Mattie smacked her on the head. "Stop it! I thought you was crazy when you let him go outside. But, girl, the minute he hit that ice, he turned that crash cart into a bobsled."

"Woulda made a helluva run, too, if he hadn't broadsided that ambulance at the bottom of the hill." Timmie pulled her key out and blew on her cold, chapped fingers. "Be careful of the steps. I haven't salted any better than the county."

They clung to each other and the ice-slick porch posts to keep themselves upright. Timmie strode over the creaky step and pulled open her screen door.

"You get some answers about your old people tonight?" Mattie asked.

Timmie smiled almost benevolently. "I did. I see a light at the end of the tunnel, and this time it isn't a freight train."

Not a freight train. A superliner that smacked Timmie full in the face when she opened the door to her house and realized that her lights were on.

"Get out," she instinctively urged, hand back against Mattie.

"What?"

She hadn't left her lights on before leaving. She hadn't let anybody in her house. But somebody was there.

"What..."

Timmie stopped pushing. She'd just caught sight of the wall.

Her grandmother's cabbage rose wallpaper, spattered in gore.

"No. Oh, no."

Her first thought was that her father had gotten here. Sneaked out of Restcrest while she was busy with normal mayhem and completed his attempt to blow his brains out with that huge old .45 she'd hidden high in the front hall closet.

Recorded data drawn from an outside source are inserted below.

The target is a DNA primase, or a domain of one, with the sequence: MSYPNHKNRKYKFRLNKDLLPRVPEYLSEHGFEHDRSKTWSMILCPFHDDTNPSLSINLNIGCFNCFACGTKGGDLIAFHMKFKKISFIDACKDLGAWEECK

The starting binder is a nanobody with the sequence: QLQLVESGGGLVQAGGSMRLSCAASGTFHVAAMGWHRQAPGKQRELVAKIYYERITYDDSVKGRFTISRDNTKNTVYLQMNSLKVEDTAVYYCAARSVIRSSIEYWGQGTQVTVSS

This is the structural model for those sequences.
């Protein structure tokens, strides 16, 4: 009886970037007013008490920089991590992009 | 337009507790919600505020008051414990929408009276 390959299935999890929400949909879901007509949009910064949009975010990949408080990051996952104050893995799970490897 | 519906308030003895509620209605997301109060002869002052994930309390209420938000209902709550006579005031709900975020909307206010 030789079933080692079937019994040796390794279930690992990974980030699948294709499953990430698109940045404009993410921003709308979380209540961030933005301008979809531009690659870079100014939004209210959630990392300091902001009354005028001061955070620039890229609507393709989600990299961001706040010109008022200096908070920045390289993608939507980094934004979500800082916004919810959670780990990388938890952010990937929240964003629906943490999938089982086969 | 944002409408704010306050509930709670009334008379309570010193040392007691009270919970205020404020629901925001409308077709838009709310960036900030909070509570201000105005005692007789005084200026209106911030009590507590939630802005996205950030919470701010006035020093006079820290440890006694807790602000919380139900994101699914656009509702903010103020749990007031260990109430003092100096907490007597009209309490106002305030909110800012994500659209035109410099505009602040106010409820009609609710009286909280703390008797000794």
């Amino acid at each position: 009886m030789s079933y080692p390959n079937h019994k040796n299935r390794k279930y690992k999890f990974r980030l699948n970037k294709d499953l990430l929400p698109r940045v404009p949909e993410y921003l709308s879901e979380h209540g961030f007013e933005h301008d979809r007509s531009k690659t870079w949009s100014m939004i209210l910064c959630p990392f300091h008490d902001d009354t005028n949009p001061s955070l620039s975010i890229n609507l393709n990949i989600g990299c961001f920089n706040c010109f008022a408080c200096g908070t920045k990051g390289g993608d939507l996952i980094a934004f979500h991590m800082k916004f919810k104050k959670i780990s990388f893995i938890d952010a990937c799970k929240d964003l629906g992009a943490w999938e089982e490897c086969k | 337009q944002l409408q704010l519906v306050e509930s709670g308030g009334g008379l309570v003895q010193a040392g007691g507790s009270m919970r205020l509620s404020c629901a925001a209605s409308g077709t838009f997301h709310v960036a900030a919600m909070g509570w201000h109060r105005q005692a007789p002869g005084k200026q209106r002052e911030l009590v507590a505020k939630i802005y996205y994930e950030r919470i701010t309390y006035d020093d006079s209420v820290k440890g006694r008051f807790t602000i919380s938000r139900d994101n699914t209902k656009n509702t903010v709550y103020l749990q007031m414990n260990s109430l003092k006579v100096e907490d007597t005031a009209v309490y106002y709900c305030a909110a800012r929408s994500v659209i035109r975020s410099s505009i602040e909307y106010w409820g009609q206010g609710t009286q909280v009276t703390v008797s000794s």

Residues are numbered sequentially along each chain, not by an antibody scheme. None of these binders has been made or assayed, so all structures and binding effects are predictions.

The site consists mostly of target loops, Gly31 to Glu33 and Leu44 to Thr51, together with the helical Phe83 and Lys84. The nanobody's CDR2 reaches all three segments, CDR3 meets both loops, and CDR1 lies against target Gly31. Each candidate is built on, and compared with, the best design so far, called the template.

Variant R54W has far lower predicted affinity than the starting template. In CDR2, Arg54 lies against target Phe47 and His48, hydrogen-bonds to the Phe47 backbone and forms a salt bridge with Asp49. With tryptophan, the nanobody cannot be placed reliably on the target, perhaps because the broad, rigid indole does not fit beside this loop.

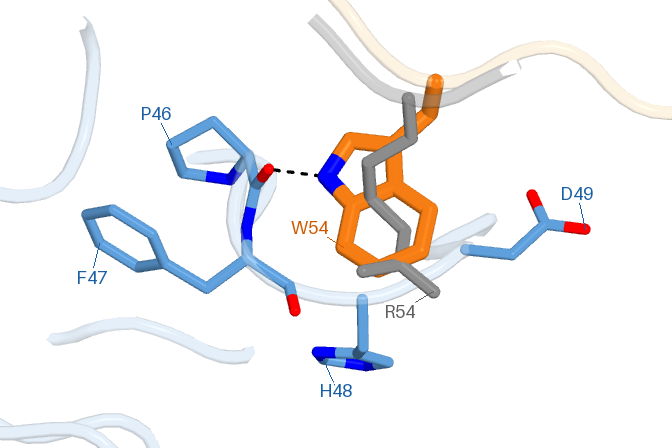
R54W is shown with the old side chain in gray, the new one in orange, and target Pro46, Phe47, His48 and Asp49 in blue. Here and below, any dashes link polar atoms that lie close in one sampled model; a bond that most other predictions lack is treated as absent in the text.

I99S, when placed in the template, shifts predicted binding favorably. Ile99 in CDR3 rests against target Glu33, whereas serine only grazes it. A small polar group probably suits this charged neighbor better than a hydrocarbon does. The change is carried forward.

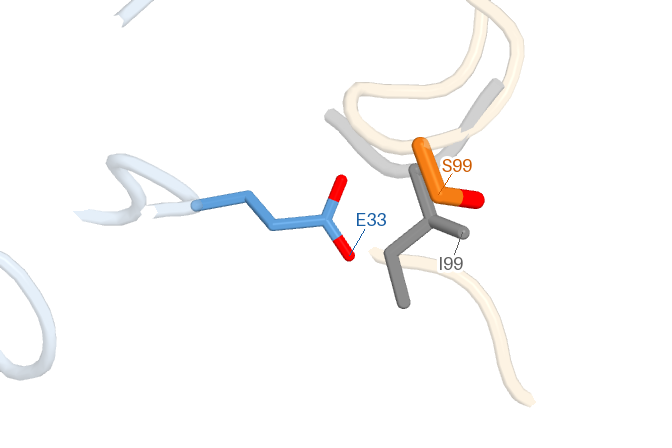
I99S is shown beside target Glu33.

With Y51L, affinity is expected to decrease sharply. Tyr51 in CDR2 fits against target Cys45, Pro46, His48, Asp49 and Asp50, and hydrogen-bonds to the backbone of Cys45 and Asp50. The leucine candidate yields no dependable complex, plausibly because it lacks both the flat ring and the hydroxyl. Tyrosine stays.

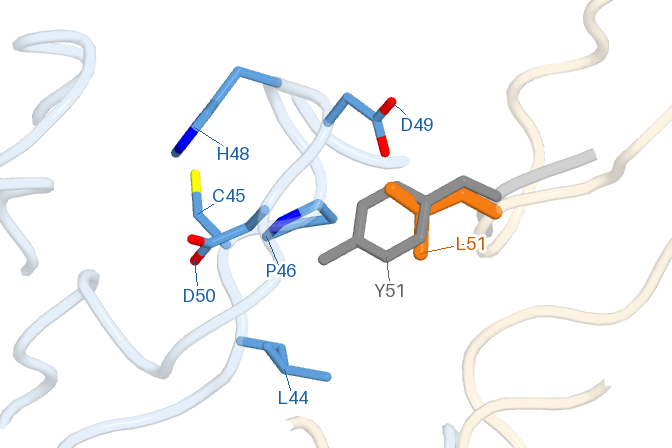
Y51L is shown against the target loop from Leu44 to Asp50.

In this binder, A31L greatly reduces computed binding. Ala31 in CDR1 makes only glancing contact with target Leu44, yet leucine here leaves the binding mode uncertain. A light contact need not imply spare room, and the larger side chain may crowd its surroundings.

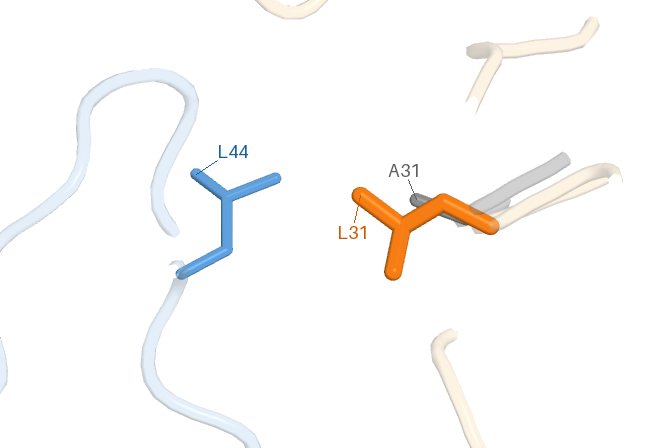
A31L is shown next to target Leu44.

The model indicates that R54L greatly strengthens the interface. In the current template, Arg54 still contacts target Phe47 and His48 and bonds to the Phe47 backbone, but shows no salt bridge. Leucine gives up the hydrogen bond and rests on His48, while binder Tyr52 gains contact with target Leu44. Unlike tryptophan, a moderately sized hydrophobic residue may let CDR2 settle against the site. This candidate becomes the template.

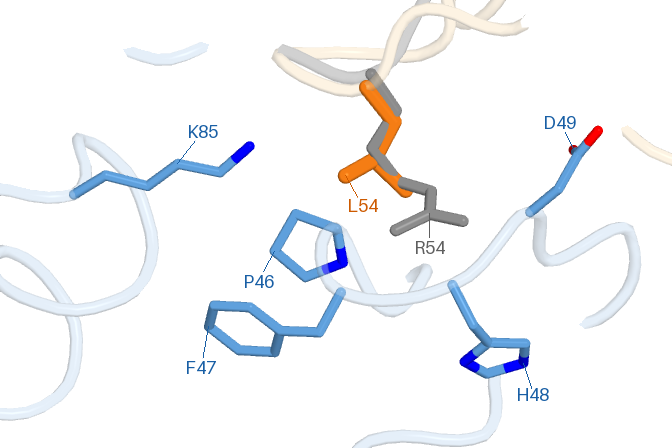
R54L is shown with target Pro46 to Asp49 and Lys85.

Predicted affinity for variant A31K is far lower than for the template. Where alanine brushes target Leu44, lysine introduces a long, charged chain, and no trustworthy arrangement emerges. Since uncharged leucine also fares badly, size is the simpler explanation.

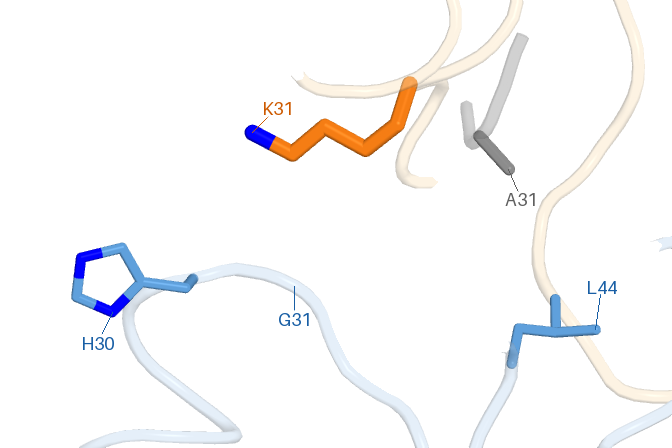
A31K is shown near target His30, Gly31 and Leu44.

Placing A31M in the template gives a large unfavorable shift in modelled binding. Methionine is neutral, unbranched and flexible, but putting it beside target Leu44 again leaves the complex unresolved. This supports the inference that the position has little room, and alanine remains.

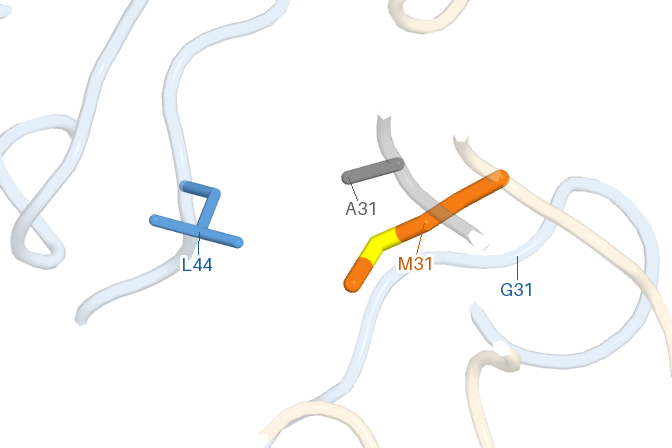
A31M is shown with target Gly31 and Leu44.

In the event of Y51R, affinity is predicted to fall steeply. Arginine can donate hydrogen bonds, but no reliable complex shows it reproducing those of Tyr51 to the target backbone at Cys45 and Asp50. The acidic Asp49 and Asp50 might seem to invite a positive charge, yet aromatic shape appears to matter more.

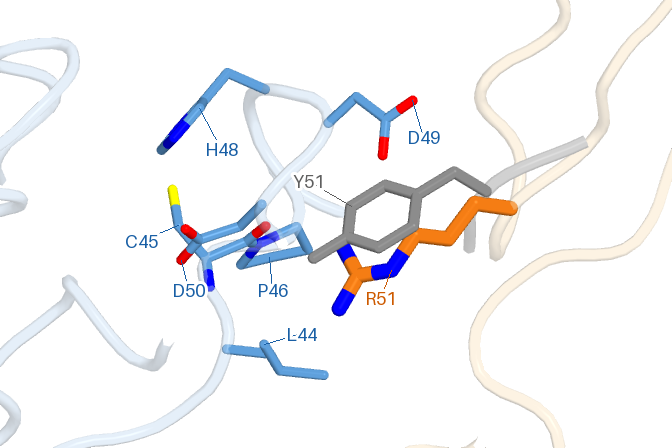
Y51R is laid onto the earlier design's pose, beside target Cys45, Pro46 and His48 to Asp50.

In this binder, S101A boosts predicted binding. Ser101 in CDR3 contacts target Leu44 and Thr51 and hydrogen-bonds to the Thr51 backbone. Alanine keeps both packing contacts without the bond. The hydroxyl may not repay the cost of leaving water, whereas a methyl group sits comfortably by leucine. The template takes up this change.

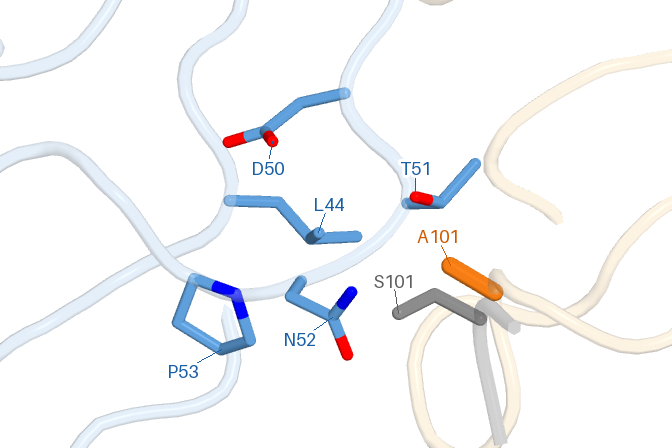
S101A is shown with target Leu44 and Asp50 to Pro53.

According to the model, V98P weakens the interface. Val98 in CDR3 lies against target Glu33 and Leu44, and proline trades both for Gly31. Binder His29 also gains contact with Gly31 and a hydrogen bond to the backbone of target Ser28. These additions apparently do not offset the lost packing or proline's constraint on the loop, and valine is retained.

"Timmie?" Mattie, right behind her, didn't see it yet. She didn't hear the sudden, startled thudding of Timmie's adrenaline-stoked heart. No emergency room nurse could mistake the smell, though. Sweet, cloying, coppery. The smell of tissue and blood and destruction.

"Sweet Jesus..."

Timmie saw feet in tasseled loafers. Gray pinstriped pants. Long legs. She couldn't move. She couldn't look.

She couldn't stop.

His brains and his blood were spattered on her wall. His body lay across her living room floor where it had fallen, his pants dark with urine, his eyes wide and sightless, the right side of his head simply gone. And lying just beyond the reach of his right hand, her father's old .45.

"Oh, my dear sweet Jesus," Mattie whispered in sick dismay. "Timmie, who is that?"

Timmie choked. She tried to suck in a breath and sobbed instead. "Jason. My ex-husband."